→ **Work order**
In the material below, find the line that contains "Light Y94I beside" and the line that contains "## Candidate 4", then write out exactly those two lines and everything between them.

→ **Source material**
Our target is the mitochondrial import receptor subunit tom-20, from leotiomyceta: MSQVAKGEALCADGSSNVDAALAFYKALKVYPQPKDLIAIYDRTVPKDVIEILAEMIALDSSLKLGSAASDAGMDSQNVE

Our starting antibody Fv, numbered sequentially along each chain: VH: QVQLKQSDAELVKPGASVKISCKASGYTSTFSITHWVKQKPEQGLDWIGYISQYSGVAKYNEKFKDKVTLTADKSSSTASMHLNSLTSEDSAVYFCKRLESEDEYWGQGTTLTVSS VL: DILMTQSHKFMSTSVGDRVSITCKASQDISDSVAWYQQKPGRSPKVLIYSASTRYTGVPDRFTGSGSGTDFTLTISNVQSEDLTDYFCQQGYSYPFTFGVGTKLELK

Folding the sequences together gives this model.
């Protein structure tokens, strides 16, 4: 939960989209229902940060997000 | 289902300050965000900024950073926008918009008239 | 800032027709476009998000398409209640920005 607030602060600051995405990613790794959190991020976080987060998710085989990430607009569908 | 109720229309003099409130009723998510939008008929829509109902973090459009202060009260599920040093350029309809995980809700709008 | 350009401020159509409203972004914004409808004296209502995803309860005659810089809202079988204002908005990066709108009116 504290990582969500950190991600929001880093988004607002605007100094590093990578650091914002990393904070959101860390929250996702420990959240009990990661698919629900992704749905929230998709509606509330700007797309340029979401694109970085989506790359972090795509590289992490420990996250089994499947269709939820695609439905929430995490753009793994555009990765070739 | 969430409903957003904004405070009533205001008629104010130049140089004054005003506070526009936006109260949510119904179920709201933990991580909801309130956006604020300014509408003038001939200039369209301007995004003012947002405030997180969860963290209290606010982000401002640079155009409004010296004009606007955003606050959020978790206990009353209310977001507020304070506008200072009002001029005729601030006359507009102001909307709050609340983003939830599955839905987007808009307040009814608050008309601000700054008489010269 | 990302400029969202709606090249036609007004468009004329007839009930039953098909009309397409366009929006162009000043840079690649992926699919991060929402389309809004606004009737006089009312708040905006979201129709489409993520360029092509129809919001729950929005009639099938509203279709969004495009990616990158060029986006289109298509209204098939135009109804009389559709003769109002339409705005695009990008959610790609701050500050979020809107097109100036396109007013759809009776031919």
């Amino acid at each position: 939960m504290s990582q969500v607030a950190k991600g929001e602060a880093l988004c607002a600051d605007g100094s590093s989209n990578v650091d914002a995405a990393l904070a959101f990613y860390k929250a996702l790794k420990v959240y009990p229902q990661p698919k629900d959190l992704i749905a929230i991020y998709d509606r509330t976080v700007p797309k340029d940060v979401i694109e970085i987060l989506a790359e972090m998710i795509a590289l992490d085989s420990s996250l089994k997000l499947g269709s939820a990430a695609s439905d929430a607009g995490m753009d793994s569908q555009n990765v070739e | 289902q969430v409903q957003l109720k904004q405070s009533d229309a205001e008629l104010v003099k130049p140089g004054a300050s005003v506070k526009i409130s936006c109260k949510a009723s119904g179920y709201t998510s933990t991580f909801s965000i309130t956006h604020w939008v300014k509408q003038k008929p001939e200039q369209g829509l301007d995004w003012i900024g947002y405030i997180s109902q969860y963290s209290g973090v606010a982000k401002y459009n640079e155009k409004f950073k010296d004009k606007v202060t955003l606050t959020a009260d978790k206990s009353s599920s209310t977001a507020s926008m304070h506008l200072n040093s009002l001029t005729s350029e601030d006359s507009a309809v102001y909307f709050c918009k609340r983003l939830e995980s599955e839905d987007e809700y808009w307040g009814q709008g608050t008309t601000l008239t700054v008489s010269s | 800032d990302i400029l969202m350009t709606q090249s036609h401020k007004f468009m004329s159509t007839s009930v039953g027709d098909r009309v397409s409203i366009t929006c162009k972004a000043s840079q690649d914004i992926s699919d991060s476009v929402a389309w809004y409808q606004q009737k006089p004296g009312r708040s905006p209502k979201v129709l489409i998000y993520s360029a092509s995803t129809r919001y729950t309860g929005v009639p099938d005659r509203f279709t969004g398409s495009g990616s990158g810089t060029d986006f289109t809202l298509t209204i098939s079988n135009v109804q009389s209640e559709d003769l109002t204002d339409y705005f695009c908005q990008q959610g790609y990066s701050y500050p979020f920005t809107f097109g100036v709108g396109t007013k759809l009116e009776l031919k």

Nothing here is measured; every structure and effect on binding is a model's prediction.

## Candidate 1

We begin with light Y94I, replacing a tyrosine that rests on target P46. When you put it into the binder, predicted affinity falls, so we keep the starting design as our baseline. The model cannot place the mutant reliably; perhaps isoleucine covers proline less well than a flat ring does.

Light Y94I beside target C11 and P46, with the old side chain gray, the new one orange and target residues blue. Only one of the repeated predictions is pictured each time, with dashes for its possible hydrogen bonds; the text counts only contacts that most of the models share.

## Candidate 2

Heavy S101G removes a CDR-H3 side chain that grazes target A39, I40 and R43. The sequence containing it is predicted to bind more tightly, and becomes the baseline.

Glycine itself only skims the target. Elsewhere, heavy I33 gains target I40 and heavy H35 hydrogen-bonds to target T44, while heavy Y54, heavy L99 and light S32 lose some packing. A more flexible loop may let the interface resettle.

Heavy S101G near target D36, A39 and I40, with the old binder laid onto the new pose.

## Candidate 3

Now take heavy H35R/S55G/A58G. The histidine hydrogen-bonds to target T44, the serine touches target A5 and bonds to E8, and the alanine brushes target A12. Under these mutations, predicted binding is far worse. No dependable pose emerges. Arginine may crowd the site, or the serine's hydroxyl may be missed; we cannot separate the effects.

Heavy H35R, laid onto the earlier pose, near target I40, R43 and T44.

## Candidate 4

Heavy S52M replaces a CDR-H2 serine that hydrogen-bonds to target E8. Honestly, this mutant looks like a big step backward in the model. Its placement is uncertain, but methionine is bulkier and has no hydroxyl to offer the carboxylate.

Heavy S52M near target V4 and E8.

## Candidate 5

→ **Response**
Light Y94I beside target C11 and P46, with the old side chain gray, the new one orange and target residues blue. Only one of the repeated predictions is pictured each time, with dashes for its possible hydrogen bonds; the text counts only contacts that most of the models share.

## Candidate 2

Heavy S101G removes a CDR-H3 side chain that grazes target A39, I40 and R43. The sequence containing it is predicted to bind more tightly, and becomes the baseline.

Glycine itself only skims the target. Elsewhere, heavy I33 gains target I40 and heavy H35 hydrogen-bonds to target T44, while heavy Y54, heavy L99 and light S32 lose some packing. A more flexible loop may let the interface resettle.

Heavy S101G near target D36, A39 and I40, with the old binder laid onto the new pose.

## Candidate 3

Now take heavy H35R/S55G/A58G. The histidine hydrogen-bonds to target T44, the serine touches target A5 and bonds to E8, and the alanine brushes target A12. Under these mutations, predicted binding is far worse. No dependable pose emerges. Arginine may crowd the site, or the serine's hydroxyl may be missed; we cannot separate the effects.

Heavy H35R, laid onto the earlier pose, near target I40, R43 and T44.

## Candidate 4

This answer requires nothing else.